Provided entries:
▼

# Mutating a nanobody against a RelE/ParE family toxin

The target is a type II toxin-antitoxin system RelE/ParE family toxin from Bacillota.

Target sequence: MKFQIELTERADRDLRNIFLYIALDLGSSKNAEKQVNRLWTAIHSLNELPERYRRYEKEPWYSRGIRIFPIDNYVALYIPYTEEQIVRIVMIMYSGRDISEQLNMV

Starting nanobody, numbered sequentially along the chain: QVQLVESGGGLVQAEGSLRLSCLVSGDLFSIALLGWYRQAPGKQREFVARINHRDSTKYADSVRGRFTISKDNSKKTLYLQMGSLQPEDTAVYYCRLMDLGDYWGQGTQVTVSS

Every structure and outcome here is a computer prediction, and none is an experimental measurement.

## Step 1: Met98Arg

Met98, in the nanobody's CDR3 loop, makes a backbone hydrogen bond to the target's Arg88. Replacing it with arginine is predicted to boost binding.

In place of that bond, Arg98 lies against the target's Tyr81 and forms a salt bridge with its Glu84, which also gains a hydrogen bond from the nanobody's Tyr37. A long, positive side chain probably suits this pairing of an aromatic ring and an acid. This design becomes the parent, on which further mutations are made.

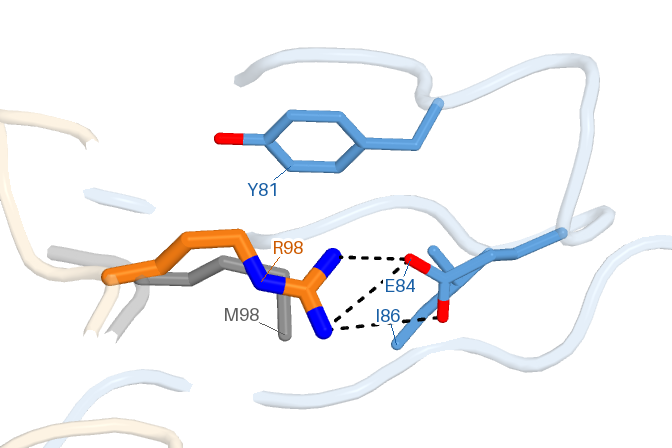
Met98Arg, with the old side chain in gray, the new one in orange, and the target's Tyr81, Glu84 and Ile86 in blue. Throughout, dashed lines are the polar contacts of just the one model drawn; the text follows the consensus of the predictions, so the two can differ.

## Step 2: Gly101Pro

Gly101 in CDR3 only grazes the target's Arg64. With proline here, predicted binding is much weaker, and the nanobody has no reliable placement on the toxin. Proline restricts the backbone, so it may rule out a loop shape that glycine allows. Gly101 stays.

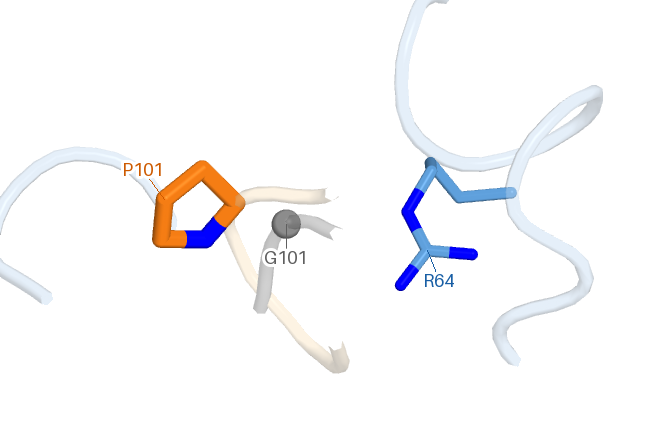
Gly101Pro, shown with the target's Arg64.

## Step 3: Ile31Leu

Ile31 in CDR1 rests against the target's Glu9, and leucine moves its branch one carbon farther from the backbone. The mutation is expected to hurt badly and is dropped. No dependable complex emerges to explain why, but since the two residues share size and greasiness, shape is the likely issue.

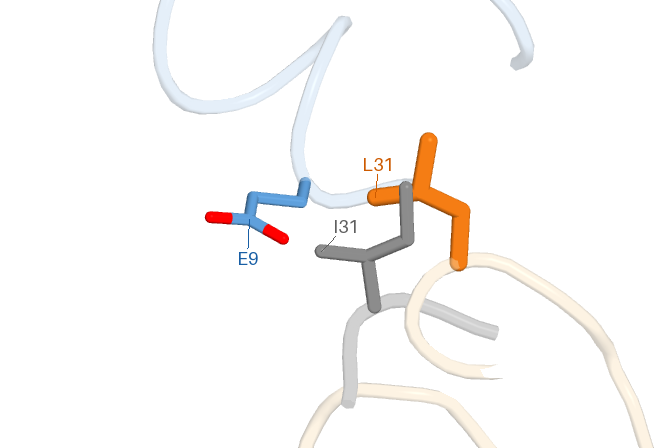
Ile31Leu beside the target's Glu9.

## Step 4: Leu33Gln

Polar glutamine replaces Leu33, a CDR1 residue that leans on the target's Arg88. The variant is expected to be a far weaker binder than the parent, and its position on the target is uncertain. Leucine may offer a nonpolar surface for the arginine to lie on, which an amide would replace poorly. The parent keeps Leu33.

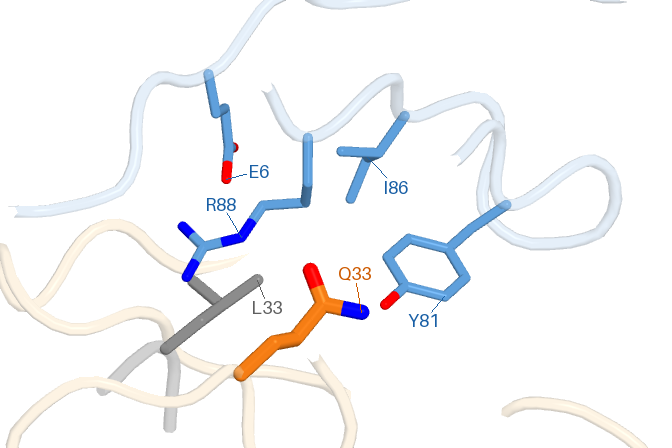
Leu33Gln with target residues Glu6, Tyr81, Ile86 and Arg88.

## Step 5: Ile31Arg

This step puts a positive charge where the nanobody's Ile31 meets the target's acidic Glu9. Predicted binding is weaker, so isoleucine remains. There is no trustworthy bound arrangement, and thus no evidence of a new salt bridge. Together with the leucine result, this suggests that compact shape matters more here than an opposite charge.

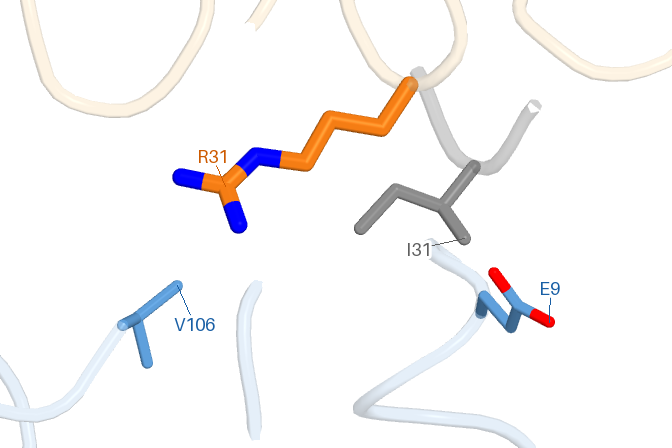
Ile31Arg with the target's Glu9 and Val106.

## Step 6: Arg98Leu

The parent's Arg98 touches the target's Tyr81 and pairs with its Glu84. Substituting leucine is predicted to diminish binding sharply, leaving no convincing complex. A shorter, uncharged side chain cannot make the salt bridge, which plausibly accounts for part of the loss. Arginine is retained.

▲
▼

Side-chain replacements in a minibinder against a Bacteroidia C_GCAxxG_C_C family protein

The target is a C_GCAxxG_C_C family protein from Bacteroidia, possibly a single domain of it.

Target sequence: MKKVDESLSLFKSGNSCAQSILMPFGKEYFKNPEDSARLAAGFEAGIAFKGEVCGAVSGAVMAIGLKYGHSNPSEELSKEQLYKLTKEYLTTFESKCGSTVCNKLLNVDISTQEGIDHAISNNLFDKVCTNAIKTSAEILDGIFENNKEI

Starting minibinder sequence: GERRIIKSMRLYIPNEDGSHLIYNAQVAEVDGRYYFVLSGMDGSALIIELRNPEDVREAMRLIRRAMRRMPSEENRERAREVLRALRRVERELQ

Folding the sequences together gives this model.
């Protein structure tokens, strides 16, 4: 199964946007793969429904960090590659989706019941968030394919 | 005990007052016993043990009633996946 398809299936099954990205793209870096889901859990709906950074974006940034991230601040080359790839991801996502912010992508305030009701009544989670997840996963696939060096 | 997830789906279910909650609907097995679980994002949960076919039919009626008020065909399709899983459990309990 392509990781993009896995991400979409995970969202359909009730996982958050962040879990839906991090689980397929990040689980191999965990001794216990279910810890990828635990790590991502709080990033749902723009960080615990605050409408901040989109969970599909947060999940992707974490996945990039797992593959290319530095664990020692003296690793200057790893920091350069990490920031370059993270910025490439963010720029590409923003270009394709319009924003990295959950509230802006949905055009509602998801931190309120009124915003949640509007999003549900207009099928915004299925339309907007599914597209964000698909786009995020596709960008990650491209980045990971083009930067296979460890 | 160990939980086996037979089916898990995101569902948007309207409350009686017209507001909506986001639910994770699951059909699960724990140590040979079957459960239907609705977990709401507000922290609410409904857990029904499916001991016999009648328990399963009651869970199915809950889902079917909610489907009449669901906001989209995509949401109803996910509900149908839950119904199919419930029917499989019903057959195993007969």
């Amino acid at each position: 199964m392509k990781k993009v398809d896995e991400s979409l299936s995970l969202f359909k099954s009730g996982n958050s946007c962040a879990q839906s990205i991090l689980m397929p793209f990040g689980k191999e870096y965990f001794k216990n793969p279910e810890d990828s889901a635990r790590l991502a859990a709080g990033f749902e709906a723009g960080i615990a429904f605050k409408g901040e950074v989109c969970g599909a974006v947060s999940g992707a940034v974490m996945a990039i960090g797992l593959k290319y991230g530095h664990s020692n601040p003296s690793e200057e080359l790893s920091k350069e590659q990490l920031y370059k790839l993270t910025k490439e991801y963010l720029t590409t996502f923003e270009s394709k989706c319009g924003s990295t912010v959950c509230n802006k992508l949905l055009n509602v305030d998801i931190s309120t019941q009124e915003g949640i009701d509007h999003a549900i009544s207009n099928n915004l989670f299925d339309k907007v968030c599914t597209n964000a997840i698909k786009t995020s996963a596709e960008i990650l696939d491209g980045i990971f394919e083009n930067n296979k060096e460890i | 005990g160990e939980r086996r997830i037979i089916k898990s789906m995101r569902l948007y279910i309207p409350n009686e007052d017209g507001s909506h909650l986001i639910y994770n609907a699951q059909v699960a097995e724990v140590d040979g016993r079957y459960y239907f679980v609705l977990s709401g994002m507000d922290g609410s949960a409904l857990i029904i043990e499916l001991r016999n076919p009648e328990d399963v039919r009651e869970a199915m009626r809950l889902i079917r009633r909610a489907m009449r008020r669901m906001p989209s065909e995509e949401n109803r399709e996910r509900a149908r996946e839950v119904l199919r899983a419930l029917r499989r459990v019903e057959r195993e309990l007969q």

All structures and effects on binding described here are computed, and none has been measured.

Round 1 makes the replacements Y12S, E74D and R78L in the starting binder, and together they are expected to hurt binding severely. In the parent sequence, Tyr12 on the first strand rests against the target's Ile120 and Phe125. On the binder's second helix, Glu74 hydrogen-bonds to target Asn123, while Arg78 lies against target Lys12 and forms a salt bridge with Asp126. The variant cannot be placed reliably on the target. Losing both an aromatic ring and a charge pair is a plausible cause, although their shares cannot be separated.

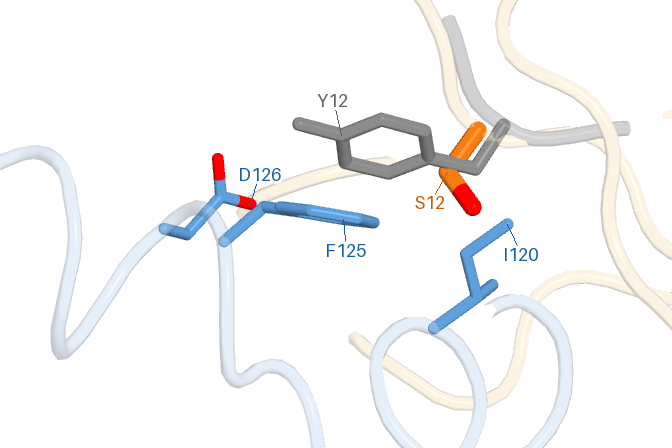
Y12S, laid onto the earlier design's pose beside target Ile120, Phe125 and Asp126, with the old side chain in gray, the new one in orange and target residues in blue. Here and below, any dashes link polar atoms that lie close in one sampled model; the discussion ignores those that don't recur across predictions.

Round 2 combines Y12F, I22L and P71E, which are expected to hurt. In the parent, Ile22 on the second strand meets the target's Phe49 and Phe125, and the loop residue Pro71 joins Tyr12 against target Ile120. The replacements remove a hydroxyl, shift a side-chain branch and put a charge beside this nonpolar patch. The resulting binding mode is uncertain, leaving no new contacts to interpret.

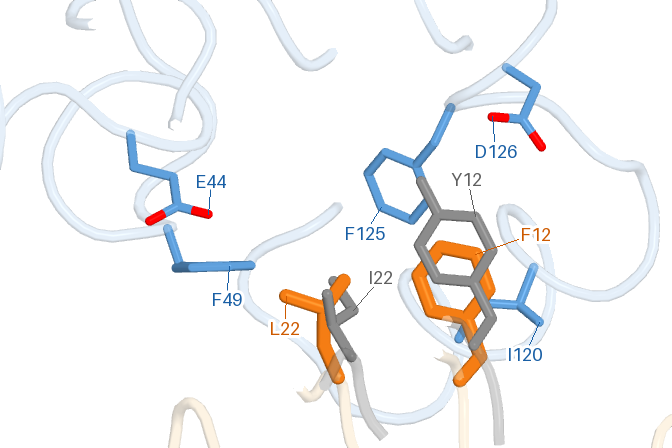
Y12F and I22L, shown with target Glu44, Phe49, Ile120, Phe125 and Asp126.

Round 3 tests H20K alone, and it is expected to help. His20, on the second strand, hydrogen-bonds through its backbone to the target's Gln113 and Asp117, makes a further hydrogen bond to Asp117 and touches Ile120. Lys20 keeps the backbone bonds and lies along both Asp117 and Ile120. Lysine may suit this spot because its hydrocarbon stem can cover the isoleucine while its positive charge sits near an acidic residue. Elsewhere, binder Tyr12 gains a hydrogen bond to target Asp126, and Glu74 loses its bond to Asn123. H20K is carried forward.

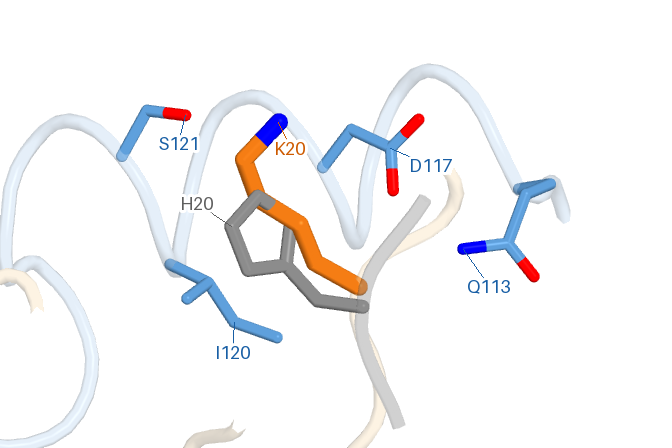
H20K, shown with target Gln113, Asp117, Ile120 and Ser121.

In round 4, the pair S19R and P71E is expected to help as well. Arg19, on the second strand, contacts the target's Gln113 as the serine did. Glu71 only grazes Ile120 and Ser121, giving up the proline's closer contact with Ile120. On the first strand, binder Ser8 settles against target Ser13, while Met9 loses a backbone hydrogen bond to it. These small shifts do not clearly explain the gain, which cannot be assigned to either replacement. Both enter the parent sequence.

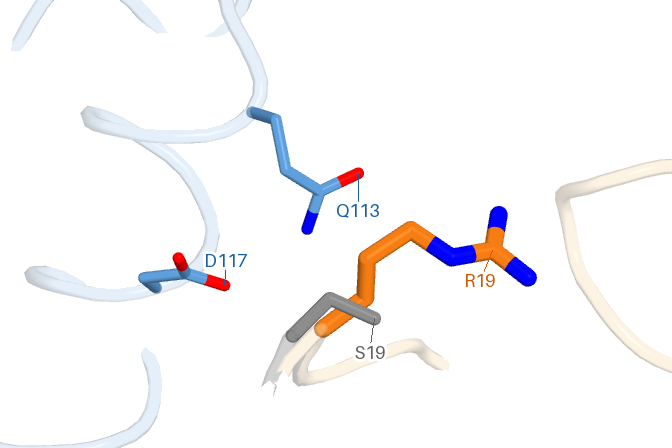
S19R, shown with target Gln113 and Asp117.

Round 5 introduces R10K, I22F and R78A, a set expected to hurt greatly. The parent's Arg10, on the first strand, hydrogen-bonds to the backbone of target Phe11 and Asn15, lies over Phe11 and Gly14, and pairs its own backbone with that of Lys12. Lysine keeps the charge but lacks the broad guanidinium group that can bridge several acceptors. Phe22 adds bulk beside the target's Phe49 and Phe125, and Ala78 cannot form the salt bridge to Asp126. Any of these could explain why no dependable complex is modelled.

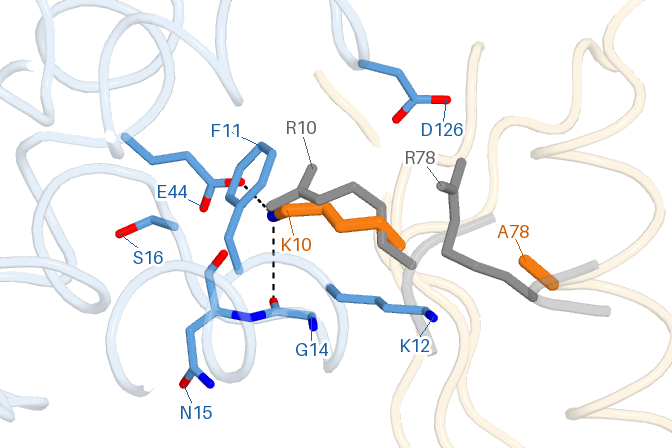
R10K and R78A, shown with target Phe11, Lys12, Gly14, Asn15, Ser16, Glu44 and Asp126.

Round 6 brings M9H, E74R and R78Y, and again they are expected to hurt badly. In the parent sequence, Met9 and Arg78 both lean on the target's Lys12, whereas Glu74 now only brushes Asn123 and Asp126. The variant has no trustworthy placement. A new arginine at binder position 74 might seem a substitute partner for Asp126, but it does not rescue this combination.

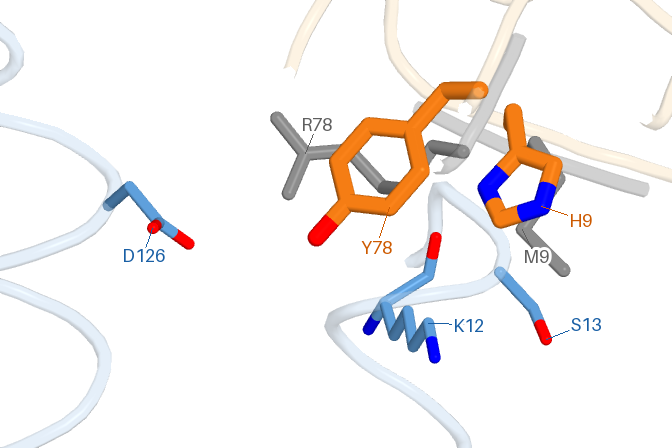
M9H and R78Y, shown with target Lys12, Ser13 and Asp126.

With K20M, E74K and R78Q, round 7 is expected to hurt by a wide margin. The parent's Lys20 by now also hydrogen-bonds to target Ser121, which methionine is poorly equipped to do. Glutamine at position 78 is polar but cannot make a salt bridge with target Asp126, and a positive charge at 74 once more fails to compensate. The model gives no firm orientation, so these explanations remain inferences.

▲

Task item: Copy the lines that hold the word "weaker". Take them from the records above.

The completed task:
Gly101 in CDR3 only grazes the target's Arg64. With proline here, predicted binding is much weaker, and the nanobody has no reliable placement on the toxin. Proline restricts the backbone, so it may rule out a loop shape that glycine allows. Gly101 stays.
Polar glutamine replaces Leu33, a CDR1 residue that leans on the target's Arg88. The variant is expected to be a far weaker binder than the parent, and its position on the target is uncertain. Leucine may offer a nonpolar surface for the arginine to lie on, which an amide would replace poorly. The parent keeps Leu33.
This step puts a positive charge where the nanobody's Ile31 meets the target's acidic Glu9. Predicted binding is weaker, so isoleucine remains. There is no trustworthy bound arrangement, and thus no evidence of a new salt bridge. Together with the leucine result, this suggests that compact shape matters more here than an opposite charge.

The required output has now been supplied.